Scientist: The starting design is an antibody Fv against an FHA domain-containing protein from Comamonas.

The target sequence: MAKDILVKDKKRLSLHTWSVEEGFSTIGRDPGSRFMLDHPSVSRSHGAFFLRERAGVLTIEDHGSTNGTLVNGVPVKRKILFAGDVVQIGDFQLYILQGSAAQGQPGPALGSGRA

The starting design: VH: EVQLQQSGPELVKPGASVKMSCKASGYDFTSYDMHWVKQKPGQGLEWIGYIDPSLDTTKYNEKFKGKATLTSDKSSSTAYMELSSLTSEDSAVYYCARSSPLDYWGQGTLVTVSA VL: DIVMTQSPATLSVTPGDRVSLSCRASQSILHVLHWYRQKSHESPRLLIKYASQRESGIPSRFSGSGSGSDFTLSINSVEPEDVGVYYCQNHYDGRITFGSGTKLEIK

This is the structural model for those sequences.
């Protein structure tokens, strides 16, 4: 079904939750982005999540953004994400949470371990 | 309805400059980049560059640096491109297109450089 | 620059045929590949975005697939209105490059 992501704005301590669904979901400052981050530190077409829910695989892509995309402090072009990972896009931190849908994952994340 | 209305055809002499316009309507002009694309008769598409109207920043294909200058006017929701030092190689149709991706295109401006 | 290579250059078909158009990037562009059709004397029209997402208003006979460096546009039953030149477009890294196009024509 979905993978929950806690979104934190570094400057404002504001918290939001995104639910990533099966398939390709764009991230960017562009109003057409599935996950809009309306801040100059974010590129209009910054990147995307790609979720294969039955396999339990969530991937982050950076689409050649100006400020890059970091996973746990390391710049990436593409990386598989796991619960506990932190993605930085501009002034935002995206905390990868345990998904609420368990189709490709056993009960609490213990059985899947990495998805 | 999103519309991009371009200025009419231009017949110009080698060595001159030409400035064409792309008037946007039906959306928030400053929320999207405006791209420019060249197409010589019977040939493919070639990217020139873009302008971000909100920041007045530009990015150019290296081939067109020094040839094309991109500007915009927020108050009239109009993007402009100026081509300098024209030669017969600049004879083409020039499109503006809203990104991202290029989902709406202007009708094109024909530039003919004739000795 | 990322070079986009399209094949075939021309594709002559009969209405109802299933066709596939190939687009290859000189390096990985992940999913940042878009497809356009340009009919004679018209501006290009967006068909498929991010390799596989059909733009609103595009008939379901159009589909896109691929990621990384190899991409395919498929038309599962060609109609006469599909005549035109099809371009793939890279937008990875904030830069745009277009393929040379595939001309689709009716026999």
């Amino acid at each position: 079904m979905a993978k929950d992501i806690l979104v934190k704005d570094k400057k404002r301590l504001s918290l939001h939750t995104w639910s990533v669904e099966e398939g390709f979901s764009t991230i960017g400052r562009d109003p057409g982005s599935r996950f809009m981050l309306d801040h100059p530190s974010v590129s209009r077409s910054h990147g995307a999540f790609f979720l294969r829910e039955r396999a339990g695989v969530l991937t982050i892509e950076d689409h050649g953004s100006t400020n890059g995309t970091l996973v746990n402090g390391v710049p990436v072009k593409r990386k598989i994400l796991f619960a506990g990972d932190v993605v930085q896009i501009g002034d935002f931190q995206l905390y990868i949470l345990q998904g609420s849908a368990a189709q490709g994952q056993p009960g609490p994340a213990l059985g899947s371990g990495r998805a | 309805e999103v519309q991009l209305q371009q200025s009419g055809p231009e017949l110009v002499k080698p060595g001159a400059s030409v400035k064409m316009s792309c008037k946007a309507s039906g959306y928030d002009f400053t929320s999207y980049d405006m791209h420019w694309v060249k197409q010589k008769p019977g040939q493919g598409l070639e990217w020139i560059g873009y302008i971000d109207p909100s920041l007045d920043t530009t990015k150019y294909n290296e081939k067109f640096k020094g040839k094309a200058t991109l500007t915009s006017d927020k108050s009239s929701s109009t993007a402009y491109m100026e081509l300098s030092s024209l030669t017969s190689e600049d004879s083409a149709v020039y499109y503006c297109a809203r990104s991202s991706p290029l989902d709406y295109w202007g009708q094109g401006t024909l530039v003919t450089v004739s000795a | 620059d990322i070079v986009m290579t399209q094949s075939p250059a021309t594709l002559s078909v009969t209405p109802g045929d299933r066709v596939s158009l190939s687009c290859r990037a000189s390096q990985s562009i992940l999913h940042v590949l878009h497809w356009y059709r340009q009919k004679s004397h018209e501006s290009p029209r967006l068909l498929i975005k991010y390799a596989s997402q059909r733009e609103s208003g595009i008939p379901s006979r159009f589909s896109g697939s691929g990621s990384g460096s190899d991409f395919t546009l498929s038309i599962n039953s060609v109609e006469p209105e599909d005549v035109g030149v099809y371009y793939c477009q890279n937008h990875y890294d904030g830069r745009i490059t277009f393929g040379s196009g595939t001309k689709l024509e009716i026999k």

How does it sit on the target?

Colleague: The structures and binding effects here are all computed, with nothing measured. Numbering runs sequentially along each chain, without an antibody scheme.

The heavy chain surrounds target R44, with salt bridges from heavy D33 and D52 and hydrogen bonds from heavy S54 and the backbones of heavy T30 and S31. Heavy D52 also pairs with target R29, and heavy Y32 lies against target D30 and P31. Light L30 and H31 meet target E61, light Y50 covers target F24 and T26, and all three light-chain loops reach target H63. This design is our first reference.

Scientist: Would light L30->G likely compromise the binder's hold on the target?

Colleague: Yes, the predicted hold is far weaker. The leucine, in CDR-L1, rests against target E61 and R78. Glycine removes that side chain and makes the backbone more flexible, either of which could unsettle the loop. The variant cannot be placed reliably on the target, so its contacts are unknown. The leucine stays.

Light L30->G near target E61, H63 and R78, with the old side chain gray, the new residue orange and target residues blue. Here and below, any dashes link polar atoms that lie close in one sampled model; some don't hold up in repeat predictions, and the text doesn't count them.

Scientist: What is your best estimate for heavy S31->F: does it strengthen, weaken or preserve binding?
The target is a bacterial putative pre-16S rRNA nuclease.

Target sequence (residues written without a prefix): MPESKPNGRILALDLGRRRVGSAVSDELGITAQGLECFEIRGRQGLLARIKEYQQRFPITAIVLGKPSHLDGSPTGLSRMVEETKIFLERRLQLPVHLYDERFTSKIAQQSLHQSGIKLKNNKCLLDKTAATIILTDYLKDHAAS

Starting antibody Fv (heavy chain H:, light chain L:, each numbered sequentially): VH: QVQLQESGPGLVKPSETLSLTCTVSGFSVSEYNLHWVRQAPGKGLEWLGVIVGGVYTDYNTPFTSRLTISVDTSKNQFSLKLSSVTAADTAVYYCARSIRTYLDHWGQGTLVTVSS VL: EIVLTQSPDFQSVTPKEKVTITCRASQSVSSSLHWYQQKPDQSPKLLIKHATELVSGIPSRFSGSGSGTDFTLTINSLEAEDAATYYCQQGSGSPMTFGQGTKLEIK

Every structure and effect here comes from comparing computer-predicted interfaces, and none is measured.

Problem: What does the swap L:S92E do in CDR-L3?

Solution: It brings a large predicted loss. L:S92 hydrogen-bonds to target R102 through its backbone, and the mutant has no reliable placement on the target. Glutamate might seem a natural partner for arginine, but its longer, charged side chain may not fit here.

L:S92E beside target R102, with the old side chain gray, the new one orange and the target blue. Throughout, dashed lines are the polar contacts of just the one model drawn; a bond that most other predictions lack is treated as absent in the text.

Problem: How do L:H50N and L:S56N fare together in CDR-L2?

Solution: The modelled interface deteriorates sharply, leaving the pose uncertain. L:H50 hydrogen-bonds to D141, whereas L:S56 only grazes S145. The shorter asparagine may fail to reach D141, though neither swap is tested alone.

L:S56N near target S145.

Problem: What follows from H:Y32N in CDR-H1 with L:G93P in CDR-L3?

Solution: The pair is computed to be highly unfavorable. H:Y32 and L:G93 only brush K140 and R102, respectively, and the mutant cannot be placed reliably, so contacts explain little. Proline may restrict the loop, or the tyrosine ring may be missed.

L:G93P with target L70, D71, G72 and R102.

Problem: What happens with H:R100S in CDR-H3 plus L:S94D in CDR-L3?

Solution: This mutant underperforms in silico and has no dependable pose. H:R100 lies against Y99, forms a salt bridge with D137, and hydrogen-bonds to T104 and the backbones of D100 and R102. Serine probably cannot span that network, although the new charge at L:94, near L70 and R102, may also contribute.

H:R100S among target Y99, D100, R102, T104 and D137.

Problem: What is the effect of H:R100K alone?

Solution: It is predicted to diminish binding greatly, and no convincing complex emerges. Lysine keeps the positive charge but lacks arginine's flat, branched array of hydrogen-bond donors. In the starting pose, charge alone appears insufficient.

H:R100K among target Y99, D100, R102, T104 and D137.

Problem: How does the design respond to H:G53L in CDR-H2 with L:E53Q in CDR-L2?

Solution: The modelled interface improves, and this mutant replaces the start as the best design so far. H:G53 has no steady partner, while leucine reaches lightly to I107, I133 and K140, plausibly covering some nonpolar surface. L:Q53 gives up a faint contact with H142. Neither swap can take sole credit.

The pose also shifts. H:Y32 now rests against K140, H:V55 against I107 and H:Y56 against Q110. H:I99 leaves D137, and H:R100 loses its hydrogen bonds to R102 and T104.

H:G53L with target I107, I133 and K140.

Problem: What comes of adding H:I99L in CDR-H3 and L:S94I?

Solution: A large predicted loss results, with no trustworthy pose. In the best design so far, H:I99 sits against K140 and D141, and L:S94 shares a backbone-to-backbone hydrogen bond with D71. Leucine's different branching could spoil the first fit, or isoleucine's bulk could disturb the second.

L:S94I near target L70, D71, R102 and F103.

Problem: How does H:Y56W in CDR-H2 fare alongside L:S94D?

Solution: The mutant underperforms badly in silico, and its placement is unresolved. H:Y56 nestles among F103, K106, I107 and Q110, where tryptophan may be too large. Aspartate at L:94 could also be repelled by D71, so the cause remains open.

====================

TASK BRIEF: Each line from the one that contains "Problem: How does the" through the end of the records must be repeated exactly. No other line belongs in the answer.

OUTPUT FOR THIS TASK:
Problem: How does the design respond to H:G53L in CDR-H2 with L:E53Q in CDR-L2?

Solution: The modelled interface improves, and this mutant replaces the start as the best design so far. H:G53 has no steady partner, while leucine reaches lightly to I107, I133 and K140, plausibly covering some nonpolar surface. L:Q53 gives up a faint contact with H142. Neither swap can take sole credit.

The pose also shifts. H:Y32 now rests against K140, H:V55 against I107 and H:Y56 against Q110. H:I99 leaves D137, and H:R100 loses its hydrogen bonds to R102 and T104.

H:G53L with target I107, I133 and K140.

Problem: What comes of adding H:I99L in CDR-H3 and L:S94I?

Solution: A large predicted loss results, with no trustworthy pose. In the best design so far, H:I99 sits against K140 and D141, and L:S94 shares a backbone-to-backbone hydrogen bond with D71. Leucine's different branching could spoil the first fit, or isoleucine's bulk could disturb the second.

L:S94I near target L70, D71, R102 and F103.

Problem: How does H:Y56W in CDR-H2 fare alongside L:S94D?

Solution: The mutant underperforms badly in silico, and its placement is unresolved. H:Y56 nestles among F103, K106, I107 and Q110, where tryptophan may be too large. Aspartate at L:94 could also be repelled by D71, so the cause remains open.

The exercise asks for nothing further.